Но легкая голубизна, впервые здесь отмеченная, еще слишком зыбкая, прозрачная и неотстоявшаяся, может быть, является только отсветом летнего неба, только совпадением, а не признаком надвигающегося порыва. Благодатная ласковость ветра, негромкий шум мотора, серые колокольни церквей, сиреневые крокусы альпийских лугов, далекий свист лесопилки, яблони по краям дороги, голубые километры асфальта, запах травы, цветов и бензина. Дорогу заносит в гору, на голубых поворотах вздрагивают крылья, внизу, за ветром, в дымке, ржавеют черепицы селений; долины, холмы устланы зеленью; тихие деревушки, прикрывшие истинный возраст шалостями реклам, раскрываются на минуту, пропуская машину, чтобы сомкнуться за ней и, отразившись в зеркальце над рулем, исчезнуть навсегда. Лиловая сахарность далей, возбуждение скоростью, картонная торжественность ветшающих замков – раскрашенные картинки из сказок Перро, пожелтевшие страницы сытинских, сойкинских изданий, когда-то разбросанных по ковру в натопленной зимней комнате, где цвели фиолетовые замки принцесс и королей, Золушка улыбалась в золоченой карете, запряженной цугом, розовая краска на лицах ливрейных лакеев немного съезжала на небо, а синее небо – на плюмажи кареты, и Кот в Сапогах, и Ершовский Конек-Горбунок, – заколдованный замок Спящей Красавицы, встревоженный окриком клаксона; дрожит крыло на повороте, летние распушаются облака; обреченная, нескошенная десятина, белая рябь маргариток, красные насосы гаражей, сверкающие по дорогам жуки с марками Ситроена или Бюика, – и бывает удивительно в захудалом музее провинциального городка, между портретом Сади Карно, положившего руку на свод законов (в котором, среди других, заключена статья о лишении жизни) и серебряной свадьбой в деревне – неожиданно встретить нежнейший пейзаж Сислея, а на прилавке букиниста купить за полфранка вторую часть (первая безнадежно затеряна) «Господ Головлевых» в итальянском переводе, начинающемся так:

Giuduccio ad ogni modo non die i denari al figlio, benche da padre amoroso gli facesse mettere in carozza carne, biscotti, caviale e altre provisioni da bocca.

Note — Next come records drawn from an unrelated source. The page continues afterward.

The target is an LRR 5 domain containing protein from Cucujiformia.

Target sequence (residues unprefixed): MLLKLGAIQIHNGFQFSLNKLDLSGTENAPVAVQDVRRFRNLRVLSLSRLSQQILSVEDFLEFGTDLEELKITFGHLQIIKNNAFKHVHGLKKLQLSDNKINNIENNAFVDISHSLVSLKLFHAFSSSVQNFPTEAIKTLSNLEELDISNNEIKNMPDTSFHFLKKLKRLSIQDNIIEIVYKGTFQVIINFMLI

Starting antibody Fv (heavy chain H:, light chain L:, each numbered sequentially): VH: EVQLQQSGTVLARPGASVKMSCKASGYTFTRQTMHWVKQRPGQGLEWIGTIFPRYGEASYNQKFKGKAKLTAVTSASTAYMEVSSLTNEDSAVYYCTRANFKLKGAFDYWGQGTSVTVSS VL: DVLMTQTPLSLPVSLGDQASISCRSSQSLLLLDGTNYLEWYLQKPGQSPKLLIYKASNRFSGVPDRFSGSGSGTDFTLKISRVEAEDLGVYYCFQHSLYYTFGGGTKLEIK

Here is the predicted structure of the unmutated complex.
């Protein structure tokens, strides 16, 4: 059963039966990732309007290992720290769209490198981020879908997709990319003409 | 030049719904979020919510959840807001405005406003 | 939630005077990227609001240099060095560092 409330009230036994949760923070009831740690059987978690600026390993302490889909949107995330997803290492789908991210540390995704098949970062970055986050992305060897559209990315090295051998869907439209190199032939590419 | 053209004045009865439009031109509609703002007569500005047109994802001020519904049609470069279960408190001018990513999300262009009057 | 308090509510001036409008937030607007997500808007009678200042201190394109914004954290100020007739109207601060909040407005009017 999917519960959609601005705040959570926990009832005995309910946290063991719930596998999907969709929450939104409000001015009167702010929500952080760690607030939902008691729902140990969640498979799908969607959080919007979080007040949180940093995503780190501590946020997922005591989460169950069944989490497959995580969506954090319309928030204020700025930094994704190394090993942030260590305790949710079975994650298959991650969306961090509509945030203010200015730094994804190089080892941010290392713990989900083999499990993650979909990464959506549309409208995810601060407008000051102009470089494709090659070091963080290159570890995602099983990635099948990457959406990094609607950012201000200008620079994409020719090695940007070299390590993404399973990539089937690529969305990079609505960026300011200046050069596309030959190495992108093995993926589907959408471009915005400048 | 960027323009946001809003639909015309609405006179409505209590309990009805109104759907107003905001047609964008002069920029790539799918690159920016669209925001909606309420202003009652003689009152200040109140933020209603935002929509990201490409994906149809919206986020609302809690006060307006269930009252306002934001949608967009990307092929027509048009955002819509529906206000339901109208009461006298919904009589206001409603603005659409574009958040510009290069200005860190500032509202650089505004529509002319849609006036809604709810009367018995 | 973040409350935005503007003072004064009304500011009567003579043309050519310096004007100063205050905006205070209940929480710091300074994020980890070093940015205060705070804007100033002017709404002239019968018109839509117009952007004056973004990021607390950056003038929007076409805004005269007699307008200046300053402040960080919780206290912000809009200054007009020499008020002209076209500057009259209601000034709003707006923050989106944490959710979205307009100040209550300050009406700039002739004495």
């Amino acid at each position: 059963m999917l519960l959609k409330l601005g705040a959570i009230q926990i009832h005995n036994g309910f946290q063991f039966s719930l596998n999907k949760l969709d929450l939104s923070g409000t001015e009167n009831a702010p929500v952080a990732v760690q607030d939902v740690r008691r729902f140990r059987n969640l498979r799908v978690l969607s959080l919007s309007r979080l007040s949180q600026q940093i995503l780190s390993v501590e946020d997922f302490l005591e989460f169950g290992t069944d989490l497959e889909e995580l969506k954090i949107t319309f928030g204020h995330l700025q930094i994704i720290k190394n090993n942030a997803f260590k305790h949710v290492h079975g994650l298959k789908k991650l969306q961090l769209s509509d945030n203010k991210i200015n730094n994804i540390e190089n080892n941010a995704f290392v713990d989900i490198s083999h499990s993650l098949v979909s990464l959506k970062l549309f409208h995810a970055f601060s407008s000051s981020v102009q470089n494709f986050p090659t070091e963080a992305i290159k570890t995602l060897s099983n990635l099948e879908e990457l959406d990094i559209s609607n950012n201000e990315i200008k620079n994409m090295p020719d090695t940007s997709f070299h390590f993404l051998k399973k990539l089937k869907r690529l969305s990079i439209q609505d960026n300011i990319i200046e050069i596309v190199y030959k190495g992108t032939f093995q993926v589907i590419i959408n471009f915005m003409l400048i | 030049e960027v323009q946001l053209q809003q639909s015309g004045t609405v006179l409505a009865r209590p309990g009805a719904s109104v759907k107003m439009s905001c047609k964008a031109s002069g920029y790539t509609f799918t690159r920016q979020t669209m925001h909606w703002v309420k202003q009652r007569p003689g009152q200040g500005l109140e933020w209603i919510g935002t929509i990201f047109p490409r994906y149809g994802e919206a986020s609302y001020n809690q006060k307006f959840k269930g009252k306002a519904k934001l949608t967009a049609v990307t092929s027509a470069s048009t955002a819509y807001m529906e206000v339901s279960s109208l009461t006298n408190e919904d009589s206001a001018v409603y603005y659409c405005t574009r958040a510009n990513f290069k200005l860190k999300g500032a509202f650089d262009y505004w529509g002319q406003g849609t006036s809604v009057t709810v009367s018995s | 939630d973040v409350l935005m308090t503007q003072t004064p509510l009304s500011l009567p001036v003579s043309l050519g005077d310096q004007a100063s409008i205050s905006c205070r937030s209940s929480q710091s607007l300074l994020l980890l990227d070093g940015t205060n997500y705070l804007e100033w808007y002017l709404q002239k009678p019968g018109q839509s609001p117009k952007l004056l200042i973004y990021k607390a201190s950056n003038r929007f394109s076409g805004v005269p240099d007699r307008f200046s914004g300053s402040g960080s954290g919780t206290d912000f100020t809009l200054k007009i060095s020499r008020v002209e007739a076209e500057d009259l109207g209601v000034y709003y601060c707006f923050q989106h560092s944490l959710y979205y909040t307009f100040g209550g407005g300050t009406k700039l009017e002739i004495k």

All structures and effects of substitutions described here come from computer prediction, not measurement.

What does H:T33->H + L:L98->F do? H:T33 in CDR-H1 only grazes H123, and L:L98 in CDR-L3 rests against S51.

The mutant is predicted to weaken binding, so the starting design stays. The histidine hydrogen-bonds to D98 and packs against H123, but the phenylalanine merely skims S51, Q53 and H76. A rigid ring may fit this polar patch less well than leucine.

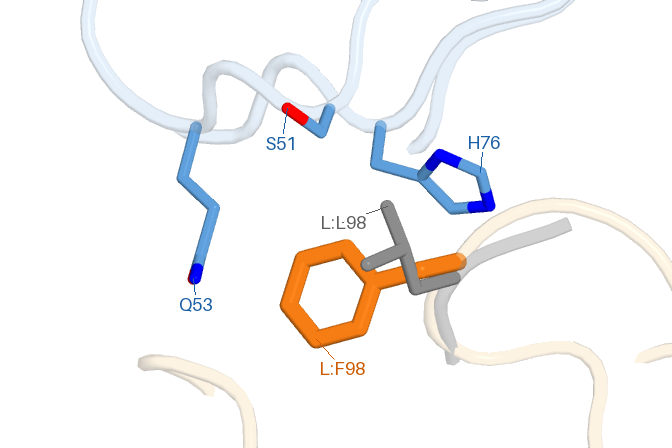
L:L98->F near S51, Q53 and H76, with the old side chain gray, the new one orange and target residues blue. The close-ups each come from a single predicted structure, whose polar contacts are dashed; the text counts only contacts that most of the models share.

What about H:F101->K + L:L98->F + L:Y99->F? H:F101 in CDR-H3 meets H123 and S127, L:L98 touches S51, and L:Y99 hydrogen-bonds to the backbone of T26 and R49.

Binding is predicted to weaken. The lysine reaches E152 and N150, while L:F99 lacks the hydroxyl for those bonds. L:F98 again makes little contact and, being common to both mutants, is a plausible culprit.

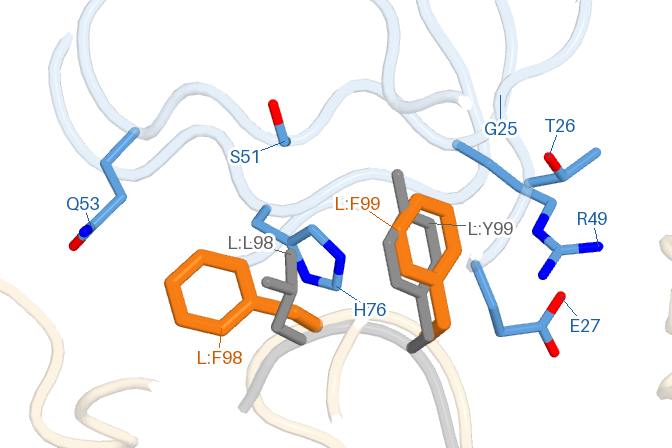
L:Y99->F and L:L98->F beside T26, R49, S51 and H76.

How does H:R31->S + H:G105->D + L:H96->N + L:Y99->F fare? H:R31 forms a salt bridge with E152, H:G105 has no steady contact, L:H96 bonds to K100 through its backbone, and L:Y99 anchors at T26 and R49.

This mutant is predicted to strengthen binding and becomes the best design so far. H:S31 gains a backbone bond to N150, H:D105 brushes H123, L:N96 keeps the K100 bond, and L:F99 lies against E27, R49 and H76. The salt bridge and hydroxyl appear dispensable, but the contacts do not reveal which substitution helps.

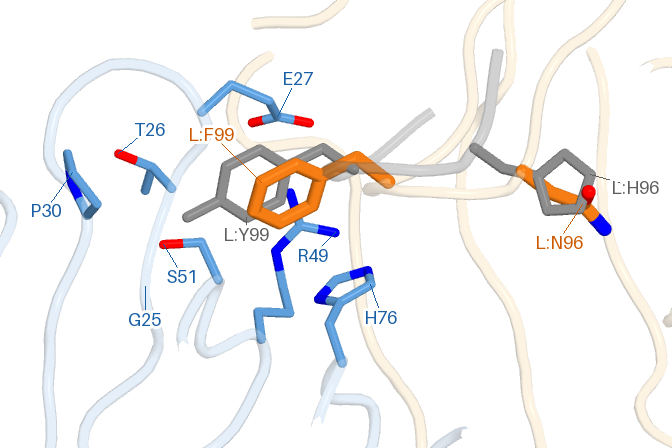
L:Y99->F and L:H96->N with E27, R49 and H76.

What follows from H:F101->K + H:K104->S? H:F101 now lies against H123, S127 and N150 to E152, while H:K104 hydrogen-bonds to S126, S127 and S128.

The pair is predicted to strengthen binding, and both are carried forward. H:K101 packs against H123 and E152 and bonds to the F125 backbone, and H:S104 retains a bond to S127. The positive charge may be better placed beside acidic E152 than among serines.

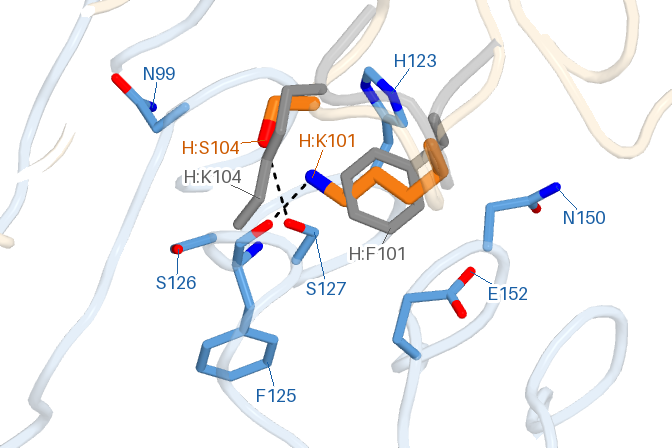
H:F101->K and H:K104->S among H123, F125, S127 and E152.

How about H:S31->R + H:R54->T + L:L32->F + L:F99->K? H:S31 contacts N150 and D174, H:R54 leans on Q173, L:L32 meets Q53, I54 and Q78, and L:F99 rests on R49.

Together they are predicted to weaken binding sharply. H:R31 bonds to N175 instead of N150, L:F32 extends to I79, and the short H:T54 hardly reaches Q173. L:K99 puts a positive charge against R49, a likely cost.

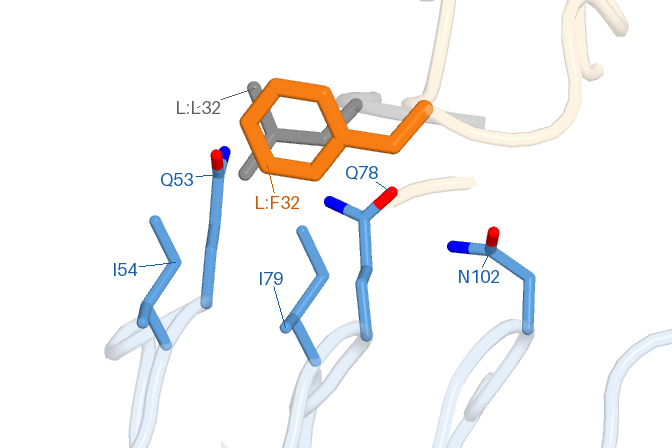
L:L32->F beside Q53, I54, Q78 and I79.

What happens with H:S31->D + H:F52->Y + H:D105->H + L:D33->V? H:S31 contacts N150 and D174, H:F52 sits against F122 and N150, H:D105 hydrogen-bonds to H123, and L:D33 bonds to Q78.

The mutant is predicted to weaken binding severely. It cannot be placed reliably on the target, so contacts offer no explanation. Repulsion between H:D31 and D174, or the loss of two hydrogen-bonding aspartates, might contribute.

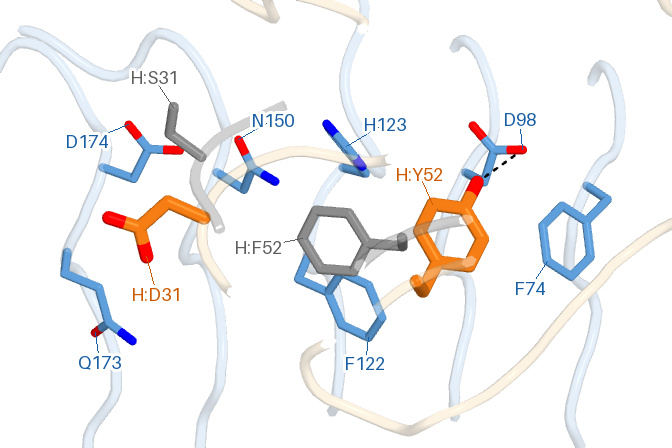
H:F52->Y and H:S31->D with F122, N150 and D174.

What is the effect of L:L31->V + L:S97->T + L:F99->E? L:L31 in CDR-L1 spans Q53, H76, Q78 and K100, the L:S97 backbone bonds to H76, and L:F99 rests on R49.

Ah, Pietruccio, Pietruccio…

Металлически-голубые, медно-красные, оранжевые, иссиня-черные, рубиновые, лимонные, скользят жуки по асфальту, ложатся платаны по краям дороги, вдали над Парижем чернеет копоть столиц. Машины, обгоняя друг друга, стремятся к Парижу, пронзают предместья, ульчонки, застроенные гаражами; в шуме мотора и ветра несутся заборы; дырявые домишки окраин, сколоченные из случайных досок; вагоны, приспособленные под жилье; оборванные дети, арабы, собаки; черная копоть неба; фабричные стены; железный лом; порожние бутылки; автомобильные кладбища; радиосплетни; заплаты реклам… Пустые автобусы отдыхают у конечных станций. Замедлим скорость, прочтем первые вывески, услышим гул метро, брюзжанье вымирающих трамваев, узнаем улицы, кафе, огни, витрины, походку женщин, голоса газетчиков – голоса катастроф и землетрясений, – Париж…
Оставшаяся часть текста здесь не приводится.